One time, a man and his wife arrived one morning, with the woman carrying a massive pumpkin on her head. I looked at it sourly. I knew that it was something no one would buy back in Mauritius, and I feared that it would befall to us to eat it, possibly over two weeks! My dad asked how much, and the woman said, one rupee. Father fished out a rupee coin, but the man demurred. Could you make it in small change? he asked. Father took a handful of coins, but the best he could do in small change was ninety-seven cents. To his wife’s dismay the fellow indicated that he would take the mixed coins. Later I told dad that Rodrigans are stupid, and he shook his head. No, beta, he said. A single rupee in one’s pocket does not jangle.
Next day when the ship was due to weigh anchor, he had a suitcase in one hand and the massive pumpkin in the other, and together we walked to the harbour. We settled down in a small boat which rowed us towards the pride of the Mauritian merchant navy, getting ready for the return trip.
Dad’s friends had a good laugh at him. You’ve landed yourself with the means of making a killing there, Ibrahim, someone told him. At five cents a pound you will get a massive rupee when you sell it. The pumpkin was placed next to his mattress in the hold where we had our accommodation. The moment the ship began moving, the pumpkin started rolling away. At first I would run after it and roll it back. I must have done this a few dozen times when my Pa said, Just leave it, it will roll back. The big cucurbita seemed to have acquired a life of its own, merrily rolling from one end of the hulk to the opposite.
When we landed in Port-Louis, Ibrahim had found a string to tie round the orange ball, and hooked his fingers round the loop, and the pumpkin had another one mile before it reached home in Rue Labourdonnais, to add to the three hundred miles it had already clocked.
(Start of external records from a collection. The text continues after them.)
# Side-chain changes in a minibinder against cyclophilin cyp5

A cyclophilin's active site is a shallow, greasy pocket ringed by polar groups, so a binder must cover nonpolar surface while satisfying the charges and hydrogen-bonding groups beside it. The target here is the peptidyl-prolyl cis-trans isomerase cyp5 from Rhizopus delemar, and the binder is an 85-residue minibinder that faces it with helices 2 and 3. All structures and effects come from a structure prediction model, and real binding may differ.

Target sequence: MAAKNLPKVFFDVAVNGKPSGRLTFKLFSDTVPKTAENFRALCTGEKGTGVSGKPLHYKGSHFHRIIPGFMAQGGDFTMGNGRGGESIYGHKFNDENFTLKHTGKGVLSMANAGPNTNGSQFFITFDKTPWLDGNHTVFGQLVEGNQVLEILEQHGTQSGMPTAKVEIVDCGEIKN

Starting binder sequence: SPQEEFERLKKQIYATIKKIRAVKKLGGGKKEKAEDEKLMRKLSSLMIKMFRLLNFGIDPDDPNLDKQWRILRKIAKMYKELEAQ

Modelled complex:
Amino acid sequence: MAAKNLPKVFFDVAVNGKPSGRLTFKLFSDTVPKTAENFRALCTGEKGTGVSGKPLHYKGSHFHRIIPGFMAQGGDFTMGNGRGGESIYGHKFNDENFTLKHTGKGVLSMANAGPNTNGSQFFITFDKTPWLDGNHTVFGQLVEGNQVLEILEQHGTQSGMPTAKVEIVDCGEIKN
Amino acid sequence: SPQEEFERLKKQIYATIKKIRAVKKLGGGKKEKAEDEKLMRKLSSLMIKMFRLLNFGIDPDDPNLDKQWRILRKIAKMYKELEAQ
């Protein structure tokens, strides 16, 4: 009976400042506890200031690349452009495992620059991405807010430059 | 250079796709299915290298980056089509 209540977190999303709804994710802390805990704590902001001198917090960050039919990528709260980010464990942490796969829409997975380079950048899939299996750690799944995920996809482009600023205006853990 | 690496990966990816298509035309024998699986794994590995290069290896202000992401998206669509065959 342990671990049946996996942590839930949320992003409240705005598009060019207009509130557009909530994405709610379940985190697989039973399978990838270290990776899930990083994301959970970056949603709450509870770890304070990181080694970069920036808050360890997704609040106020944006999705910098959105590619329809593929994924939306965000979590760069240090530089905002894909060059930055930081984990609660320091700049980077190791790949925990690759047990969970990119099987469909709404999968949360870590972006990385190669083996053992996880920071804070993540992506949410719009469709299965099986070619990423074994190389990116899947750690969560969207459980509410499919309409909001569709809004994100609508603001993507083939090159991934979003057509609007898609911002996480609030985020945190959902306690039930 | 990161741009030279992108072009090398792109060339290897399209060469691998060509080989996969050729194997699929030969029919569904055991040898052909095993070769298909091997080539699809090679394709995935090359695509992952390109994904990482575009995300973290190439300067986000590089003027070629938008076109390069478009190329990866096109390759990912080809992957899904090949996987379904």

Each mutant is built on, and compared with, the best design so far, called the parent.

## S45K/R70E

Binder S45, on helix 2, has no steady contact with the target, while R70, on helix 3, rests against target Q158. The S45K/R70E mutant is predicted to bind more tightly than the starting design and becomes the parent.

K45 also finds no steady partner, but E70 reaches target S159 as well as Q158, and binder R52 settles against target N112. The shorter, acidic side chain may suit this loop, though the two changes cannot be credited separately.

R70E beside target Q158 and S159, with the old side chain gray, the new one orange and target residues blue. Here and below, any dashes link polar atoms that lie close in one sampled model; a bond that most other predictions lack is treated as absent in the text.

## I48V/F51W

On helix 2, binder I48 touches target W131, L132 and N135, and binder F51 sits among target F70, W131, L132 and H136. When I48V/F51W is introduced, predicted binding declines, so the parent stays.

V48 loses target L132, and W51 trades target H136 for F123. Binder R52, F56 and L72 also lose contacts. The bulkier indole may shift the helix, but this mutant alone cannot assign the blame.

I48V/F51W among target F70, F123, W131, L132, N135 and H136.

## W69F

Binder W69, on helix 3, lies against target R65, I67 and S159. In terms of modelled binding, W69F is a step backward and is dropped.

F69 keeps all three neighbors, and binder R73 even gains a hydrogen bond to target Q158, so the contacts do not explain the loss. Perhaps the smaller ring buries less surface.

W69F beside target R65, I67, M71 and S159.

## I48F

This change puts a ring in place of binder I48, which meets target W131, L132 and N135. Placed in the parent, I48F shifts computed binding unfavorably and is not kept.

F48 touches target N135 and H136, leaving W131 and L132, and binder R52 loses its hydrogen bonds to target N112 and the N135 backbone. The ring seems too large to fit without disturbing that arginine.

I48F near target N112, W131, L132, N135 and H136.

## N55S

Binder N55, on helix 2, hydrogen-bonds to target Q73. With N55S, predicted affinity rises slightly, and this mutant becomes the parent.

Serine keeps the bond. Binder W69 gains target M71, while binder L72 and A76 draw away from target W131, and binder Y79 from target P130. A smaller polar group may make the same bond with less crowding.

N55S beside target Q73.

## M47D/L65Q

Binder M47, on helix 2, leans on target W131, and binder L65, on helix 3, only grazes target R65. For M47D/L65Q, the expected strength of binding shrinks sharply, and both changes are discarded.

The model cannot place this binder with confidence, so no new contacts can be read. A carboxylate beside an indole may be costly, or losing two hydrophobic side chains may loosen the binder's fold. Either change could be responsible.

Mother looked at the massive vegetable with a jaundiced eye, but said nothing at first. Obviously there was never any chance of anybody coming over to buy a pumpkin of that size. As I feared pumpkin would have to feature in our fare for a long time.
Finally after five days in a row, everybody was complaining at having had enough of that revolting stuff, Ma turned to Pa and said, Whatever possessed you to spend good money on this ridiculous rubbish?
Father did what he usually do when cornered. He turned his head slightly to the left, took a noisy intake of breath and said, ‘It was the only thing they had harvested this year, if I had not brought it, nobody else would.’